EXERCISE REQUIREMENTS -> Within the entries below, please return exactly the lines from the one with "Result: Predicted affinity is lower." through the one with "How does the", leaving out any pictures.

Dataset entries
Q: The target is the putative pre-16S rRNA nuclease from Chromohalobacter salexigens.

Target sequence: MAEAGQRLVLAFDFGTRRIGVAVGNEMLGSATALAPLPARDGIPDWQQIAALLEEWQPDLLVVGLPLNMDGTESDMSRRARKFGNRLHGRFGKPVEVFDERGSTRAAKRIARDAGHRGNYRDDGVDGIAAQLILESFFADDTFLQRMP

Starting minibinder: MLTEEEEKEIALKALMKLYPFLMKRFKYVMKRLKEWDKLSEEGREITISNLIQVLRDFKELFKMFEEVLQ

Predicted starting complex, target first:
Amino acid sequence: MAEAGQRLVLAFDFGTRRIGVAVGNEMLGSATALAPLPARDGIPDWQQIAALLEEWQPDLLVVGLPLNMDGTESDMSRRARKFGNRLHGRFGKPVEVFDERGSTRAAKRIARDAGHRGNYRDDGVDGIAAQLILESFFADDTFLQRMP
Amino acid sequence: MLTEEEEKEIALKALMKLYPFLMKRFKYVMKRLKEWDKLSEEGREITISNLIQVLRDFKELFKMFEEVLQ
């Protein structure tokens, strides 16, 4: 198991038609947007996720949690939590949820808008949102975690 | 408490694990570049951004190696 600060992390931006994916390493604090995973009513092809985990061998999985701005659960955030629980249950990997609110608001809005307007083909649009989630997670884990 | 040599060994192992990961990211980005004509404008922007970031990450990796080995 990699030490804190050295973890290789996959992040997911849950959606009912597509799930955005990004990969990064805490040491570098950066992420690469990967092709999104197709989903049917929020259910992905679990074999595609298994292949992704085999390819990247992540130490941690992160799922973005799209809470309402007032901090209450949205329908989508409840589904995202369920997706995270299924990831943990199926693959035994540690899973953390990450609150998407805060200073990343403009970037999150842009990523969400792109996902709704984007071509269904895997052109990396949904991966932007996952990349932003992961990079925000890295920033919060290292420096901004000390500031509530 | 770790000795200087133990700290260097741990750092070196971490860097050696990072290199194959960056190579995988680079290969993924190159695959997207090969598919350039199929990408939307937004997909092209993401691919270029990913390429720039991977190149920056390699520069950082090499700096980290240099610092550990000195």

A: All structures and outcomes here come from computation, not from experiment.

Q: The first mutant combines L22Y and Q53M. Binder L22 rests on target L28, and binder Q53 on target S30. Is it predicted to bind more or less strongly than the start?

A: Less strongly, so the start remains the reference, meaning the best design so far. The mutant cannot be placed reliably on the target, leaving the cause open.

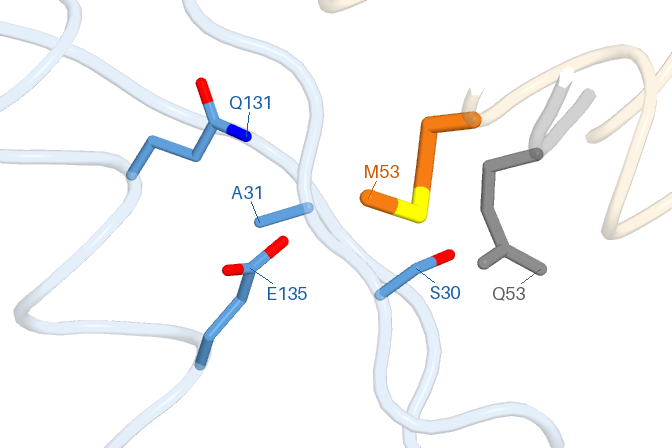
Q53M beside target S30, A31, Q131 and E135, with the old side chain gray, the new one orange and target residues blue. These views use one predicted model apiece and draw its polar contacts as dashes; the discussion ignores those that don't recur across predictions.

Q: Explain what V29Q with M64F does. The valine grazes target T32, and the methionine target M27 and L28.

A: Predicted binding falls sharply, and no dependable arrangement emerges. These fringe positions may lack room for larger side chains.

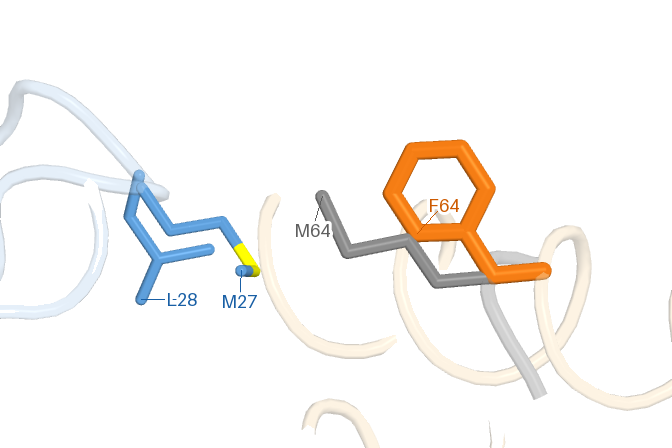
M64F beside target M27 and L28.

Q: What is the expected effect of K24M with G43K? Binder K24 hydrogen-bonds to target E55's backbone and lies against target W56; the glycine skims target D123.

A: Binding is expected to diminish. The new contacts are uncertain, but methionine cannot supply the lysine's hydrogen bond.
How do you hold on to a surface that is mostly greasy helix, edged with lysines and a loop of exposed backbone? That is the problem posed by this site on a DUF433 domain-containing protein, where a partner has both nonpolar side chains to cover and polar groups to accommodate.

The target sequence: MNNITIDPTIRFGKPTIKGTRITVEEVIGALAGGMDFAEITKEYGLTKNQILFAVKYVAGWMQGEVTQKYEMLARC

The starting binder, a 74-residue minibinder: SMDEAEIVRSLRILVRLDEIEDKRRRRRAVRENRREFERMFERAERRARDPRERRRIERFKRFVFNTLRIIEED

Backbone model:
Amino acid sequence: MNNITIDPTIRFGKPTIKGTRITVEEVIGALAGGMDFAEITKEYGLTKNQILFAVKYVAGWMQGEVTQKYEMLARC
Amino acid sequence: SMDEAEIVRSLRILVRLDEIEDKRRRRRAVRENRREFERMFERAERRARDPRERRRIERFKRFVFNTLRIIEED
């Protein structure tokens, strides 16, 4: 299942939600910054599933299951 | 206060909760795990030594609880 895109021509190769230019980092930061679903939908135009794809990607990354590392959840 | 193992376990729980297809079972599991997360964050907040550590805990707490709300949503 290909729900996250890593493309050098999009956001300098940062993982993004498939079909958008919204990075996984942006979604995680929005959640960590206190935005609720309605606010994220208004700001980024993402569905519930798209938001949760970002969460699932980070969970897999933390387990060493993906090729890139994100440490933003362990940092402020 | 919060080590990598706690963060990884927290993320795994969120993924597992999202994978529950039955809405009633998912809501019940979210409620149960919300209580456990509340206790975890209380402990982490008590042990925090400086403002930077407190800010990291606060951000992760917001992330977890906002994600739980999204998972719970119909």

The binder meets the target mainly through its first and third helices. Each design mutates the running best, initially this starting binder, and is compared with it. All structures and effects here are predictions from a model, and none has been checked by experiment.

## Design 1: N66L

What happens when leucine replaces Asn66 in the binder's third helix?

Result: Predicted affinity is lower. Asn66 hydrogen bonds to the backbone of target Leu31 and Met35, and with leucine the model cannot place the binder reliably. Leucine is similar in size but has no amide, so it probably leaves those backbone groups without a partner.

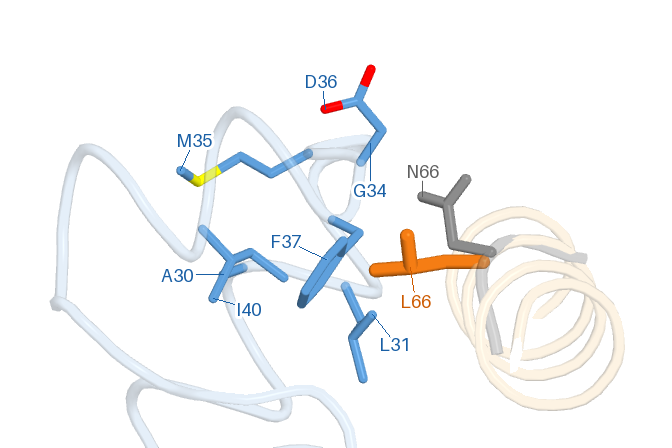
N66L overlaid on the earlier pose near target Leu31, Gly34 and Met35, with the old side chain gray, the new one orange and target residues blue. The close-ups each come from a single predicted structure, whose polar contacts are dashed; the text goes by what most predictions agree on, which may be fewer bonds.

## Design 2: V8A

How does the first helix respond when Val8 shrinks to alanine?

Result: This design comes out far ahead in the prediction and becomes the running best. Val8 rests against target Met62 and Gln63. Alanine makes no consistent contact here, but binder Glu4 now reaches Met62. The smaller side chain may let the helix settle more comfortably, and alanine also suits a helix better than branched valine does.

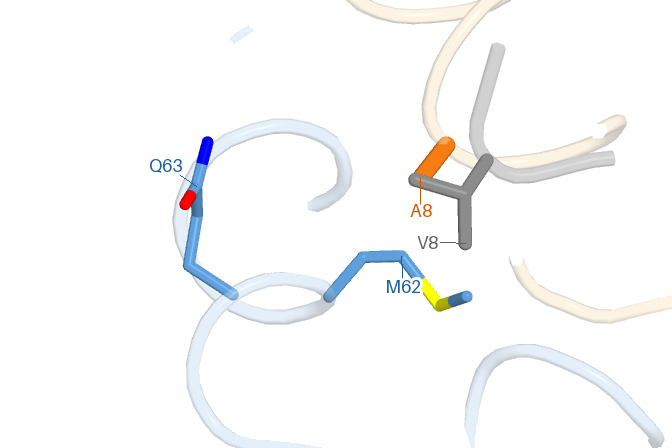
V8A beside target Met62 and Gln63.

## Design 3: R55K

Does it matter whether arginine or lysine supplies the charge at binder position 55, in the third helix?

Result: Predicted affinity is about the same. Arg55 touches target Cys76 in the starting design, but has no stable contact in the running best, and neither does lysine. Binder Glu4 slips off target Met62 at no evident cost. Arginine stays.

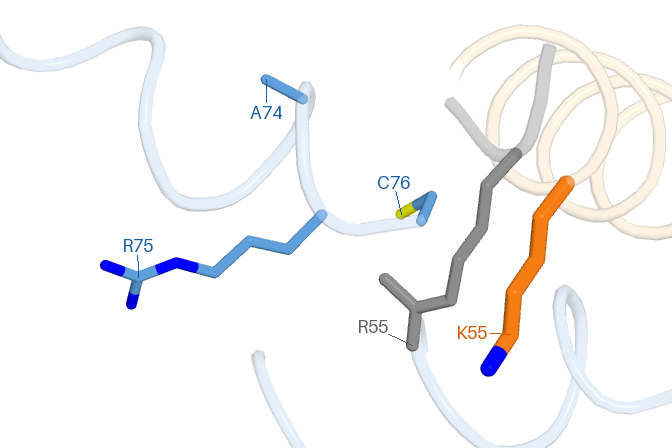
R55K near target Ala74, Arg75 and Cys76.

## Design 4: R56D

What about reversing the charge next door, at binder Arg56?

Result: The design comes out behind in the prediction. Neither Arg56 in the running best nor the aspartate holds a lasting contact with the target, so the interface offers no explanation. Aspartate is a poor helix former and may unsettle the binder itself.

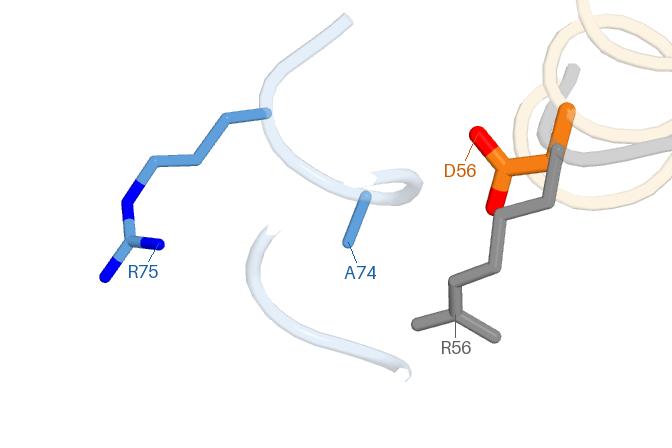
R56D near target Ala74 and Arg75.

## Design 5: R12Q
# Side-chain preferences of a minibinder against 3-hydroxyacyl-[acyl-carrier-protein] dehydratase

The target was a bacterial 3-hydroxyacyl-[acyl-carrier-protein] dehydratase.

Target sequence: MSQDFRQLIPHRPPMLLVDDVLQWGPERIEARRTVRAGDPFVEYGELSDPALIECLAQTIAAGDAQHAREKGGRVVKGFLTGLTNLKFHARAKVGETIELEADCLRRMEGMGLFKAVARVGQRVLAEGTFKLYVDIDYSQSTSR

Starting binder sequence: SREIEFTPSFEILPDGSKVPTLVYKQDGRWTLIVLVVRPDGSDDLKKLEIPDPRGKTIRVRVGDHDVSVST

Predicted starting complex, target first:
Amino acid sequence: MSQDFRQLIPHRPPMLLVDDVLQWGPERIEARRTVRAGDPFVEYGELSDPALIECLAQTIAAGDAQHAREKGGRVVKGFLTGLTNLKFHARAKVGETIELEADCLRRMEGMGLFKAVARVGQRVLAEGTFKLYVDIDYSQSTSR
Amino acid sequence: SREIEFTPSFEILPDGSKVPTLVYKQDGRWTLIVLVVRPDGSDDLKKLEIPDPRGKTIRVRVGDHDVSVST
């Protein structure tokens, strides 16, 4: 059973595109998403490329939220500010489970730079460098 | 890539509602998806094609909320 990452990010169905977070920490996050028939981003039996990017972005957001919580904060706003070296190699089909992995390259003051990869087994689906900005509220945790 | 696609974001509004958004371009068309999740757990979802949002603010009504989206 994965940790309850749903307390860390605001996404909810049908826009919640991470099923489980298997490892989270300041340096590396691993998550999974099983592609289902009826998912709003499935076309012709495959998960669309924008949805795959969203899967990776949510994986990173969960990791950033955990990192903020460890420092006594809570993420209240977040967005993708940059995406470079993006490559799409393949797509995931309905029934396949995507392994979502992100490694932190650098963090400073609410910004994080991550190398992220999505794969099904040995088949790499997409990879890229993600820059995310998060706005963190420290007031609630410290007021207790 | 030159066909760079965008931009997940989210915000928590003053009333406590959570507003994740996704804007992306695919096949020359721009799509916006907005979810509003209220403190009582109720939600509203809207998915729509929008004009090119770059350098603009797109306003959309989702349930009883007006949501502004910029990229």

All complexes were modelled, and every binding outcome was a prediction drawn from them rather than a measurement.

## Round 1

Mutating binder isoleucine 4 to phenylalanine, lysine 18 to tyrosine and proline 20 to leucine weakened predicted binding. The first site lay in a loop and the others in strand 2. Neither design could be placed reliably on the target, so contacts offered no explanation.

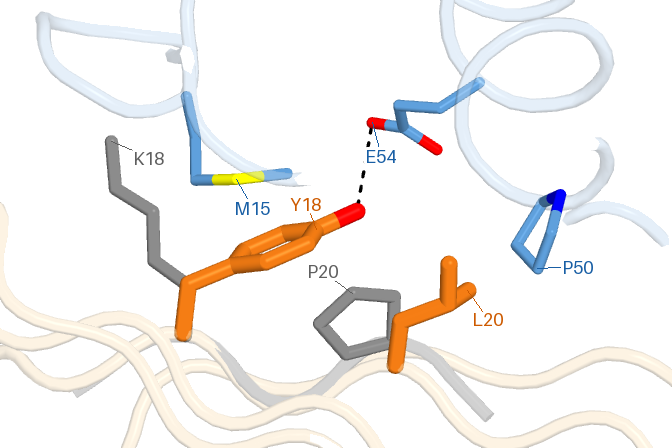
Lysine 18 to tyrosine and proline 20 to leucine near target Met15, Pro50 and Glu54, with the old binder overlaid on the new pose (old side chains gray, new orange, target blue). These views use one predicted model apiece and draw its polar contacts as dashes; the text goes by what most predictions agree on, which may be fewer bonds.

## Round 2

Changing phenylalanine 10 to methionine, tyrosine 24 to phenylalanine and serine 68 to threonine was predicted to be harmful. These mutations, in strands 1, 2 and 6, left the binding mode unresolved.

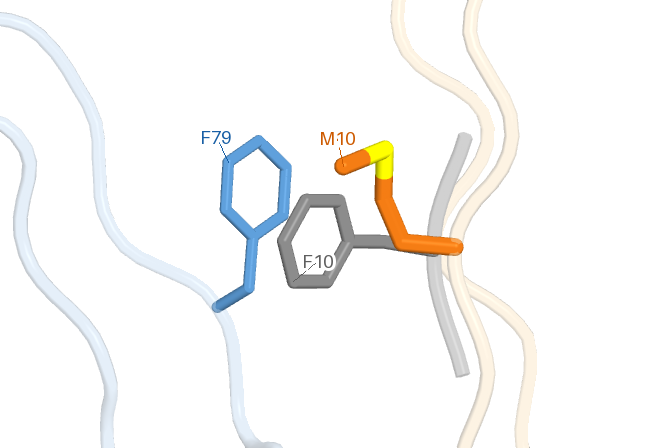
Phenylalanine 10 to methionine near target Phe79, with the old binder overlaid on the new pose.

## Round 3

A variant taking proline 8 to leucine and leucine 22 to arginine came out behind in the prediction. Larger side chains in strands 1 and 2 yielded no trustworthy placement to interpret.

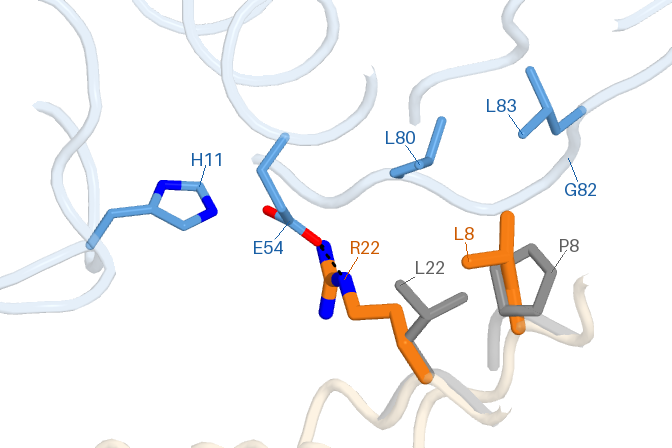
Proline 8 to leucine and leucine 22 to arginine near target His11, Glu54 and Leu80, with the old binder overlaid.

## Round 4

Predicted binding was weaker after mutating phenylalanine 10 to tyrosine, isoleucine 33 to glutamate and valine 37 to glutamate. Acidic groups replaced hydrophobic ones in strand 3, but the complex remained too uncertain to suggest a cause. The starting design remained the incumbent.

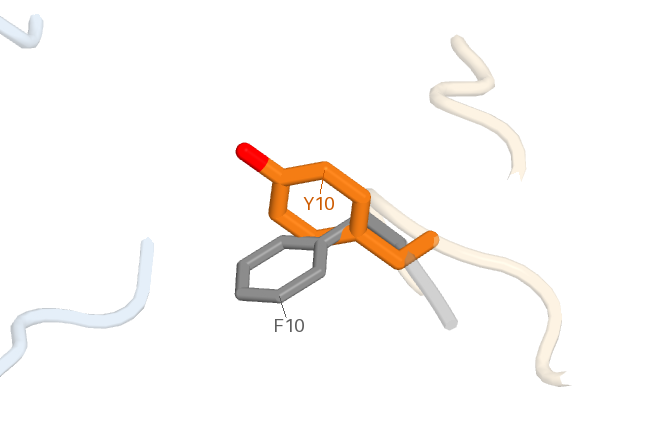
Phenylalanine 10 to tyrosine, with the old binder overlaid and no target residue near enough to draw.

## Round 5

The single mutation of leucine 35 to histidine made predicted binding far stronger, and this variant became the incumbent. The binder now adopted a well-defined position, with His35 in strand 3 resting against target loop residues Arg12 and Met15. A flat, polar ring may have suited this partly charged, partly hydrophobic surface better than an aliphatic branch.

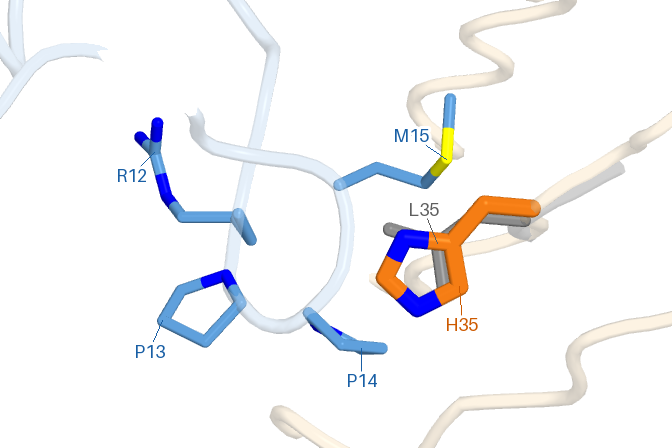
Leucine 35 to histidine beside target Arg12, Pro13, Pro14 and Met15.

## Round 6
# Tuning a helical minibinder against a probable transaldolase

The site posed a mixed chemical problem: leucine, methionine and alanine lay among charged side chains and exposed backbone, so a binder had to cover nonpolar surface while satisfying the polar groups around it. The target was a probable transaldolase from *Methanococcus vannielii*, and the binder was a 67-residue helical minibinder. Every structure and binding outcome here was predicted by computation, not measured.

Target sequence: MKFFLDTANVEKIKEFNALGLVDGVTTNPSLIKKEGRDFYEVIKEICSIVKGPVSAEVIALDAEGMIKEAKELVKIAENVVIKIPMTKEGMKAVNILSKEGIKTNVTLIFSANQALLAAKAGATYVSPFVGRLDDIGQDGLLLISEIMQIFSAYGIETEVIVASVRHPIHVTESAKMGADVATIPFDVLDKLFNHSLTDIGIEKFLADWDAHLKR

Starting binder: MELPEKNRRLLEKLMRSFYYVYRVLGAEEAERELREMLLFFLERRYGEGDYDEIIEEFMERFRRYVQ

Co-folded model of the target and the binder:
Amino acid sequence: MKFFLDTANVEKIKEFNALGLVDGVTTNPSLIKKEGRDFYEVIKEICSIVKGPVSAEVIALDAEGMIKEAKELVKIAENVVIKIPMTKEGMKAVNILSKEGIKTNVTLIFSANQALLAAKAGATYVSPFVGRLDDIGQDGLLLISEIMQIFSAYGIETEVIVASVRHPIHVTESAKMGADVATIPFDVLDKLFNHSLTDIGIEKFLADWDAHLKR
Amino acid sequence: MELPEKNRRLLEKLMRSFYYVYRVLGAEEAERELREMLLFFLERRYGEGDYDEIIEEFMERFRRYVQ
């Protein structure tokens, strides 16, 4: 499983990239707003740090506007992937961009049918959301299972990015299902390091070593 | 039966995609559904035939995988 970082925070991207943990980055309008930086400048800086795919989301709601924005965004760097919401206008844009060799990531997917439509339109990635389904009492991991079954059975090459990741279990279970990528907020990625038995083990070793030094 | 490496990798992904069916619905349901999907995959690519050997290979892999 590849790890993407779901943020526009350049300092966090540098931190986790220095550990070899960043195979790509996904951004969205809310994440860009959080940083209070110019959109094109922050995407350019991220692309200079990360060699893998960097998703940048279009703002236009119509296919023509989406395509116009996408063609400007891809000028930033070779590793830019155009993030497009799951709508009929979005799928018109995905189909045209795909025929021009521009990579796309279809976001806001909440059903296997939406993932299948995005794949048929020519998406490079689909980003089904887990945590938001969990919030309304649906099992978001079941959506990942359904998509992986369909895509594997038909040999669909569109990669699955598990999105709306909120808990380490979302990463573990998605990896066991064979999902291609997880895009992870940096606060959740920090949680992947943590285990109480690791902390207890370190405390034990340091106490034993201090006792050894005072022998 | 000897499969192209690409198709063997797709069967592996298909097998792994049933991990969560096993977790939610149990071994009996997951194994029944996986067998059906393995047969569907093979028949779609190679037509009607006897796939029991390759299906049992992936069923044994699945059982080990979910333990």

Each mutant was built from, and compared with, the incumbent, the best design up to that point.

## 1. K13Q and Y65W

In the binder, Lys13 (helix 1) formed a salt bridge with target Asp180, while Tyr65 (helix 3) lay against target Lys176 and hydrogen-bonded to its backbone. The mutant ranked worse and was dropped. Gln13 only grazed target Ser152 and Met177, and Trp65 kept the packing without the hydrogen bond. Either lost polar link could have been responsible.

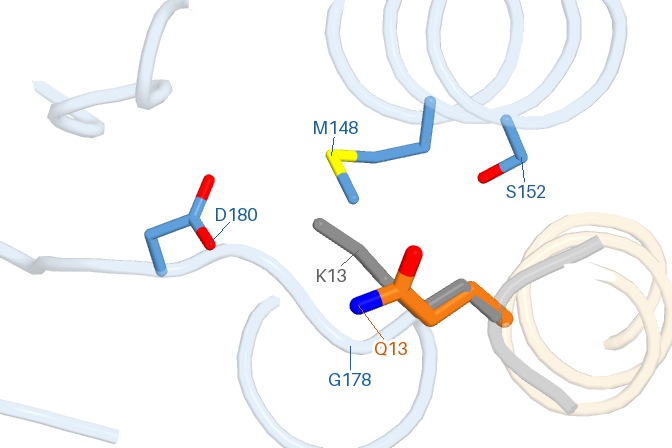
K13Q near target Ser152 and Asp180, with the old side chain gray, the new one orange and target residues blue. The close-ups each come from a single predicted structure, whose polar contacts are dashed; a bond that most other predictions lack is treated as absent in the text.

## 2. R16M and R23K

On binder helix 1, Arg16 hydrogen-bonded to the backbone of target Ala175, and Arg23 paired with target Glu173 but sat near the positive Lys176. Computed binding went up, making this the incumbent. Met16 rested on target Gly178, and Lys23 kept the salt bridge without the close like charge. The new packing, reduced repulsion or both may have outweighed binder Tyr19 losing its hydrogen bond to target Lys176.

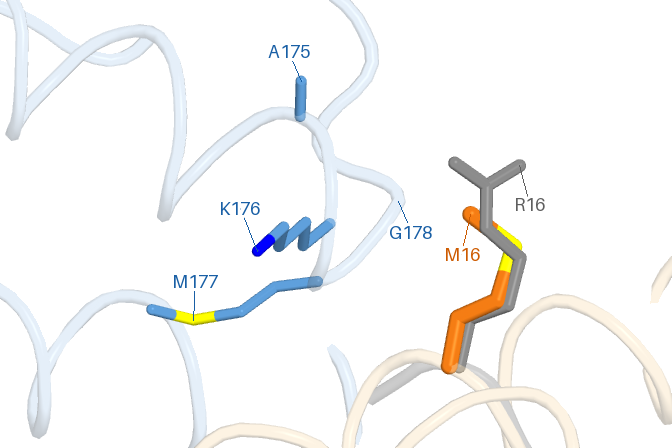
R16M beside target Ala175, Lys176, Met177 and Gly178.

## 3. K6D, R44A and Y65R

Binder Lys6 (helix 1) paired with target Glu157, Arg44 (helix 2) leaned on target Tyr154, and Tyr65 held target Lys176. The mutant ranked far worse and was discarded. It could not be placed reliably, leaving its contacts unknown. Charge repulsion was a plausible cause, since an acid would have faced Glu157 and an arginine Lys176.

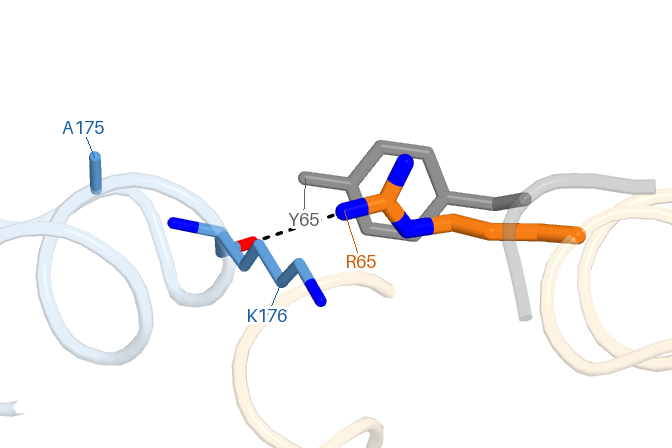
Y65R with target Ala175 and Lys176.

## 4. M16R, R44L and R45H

EXPECTED OUTPUT ->
Result: Predicted affinity is lower. Asn66 hydrogen bonds to the backbone of target Leu31 and Met35, and with leucine the model cannot place the binder reliably. Leucine is similar in size but has no amide, so it probably leaves those backbone groups without a partner.

N66L overlaid on the earlier pose near target Leu31, Gly34 and Met35, with the old side chain gray, the new one orange and target residues blue. The close-ups each come from a single predicted structure, whose polar contacts are dashed; the text goes by what most predictions agree on, which may be fewer bonds.

## Design 2: V8A

How does the first helix respond when Val8 shrinks to alanine?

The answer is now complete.